__Data for review__.
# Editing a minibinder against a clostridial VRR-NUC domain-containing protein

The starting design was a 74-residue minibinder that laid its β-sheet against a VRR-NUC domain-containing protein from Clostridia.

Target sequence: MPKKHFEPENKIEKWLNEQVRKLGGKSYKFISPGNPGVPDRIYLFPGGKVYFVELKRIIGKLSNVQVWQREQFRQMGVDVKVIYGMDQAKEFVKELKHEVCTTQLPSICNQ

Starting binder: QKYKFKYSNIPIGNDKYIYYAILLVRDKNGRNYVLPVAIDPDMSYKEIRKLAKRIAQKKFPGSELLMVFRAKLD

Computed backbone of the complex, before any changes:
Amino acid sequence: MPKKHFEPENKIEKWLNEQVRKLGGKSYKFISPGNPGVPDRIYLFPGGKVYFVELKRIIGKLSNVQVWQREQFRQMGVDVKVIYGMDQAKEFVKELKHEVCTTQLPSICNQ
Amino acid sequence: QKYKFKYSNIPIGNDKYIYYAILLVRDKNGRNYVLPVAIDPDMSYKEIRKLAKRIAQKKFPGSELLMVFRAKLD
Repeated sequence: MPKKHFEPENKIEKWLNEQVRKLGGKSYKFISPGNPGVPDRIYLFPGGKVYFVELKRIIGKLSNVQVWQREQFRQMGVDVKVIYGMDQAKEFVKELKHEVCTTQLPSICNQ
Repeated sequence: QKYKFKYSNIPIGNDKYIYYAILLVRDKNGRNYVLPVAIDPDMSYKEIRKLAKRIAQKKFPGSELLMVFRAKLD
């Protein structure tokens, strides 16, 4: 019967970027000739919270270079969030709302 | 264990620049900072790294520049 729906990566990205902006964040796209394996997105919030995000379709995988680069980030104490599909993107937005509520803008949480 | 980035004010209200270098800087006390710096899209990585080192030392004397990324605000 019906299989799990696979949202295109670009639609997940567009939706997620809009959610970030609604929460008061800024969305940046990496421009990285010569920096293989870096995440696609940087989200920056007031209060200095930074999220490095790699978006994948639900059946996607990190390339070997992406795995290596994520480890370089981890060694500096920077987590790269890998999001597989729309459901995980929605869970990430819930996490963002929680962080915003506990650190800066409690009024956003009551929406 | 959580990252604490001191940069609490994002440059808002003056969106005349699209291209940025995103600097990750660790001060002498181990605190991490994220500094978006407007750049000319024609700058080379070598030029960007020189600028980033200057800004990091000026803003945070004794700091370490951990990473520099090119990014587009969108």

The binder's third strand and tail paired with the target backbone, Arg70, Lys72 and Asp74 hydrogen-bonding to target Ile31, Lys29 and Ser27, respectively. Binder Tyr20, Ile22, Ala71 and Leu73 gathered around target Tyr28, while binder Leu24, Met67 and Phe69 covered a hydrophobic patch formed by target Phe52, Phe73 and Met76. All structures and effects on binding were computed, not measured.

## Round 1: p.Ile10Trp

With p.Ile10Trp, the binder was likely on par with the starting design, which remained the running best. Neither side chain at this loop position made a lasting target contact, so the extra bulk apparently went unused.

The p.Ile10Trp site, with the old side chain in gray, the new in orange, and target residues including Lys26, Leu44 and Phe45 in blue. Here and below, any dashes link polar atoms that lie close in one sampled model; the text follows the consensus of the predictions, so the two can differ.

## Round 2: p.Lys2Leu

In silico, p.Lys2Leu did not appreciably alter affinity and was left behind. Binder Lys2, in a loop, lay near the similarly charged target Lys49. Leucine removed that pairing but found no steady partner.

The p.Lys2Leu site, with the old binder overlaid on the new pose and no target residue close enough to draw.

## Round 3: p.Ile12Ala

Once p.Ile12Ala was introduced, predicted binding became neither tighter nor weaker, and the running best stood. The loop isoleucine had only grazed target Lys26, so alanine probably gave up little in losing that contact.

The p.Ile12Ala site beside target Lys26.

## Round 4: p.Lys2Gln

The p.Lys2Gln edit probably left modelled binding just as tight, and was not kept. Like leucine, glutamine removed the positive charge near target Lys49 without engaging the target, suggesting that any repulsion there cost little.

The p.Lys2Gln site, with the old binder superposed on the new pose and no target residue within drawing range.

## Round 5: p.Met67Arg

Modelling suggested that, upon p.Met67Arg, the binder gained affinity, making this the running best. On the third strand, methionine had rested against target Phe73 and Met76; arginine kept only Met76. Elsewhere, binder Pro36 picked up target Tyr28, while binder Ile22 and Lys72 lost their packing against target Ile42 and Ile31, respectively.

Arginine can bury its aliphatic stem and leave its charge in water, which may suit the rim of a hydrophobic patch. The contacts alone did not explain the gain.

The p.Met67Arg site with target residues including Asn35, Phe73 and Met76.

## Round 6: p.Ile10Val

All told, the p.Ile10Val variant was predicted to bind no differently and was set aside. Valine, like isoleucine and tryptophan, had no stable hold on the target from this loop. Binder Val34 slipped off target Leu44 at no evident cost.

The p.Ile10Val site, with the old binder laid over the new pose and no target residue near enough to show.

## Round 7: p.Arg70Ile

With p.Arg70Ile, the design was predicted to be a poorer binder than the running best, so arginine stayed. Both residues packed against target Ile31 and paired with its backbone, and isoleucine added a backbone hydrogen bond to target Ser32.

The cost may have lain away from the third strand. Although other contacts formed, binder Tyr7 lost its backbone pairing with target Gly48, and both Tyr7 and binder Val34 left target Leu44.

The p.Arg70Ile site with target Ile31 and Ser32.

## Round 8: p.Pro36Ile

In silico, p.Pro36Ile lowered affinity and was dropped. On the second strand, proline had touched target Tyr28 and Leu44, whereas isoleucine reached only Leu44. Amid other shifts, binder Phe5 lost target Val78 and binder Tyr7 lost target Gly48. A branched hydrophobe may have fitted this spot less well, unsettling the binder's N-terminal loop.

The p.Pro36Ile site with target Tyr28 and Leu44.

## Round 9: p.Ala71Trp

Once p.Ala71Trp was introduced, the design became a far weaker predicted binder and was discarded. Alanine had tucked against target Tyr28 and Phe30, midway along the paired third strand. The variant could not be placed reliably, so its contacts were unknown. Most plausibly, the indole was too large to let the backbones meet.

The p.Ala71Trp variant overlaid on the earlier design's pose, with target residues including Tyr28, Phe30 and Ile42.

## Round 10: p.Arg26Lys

__Your objective__.
Please output the lines of the listing above that fall in the stretch from the one with "## Round 8: p.Pro36Ile" through the one with "## Round 9: p.Ala71Trp", exactly and only those.

__Finished exercise__.
## Round 8: p.Pro36Ile

In silico, p.Pro36Ile lowered affinity and was dropped. On the second strand, proline had touched target Tyr28 and Leu44, whereas isoleucine reached only Leu44. Amid other shifts, binder Phe5 lost target Val78 and binder Tyr7 lost target Gly48. A branched hydrophobe may have fitted this spot less well, unsettling the binder's N-terminal loop.

The p.Pro36Ile site with target Tyr28 and Leu44.

## Round 9: p.Ala71Trp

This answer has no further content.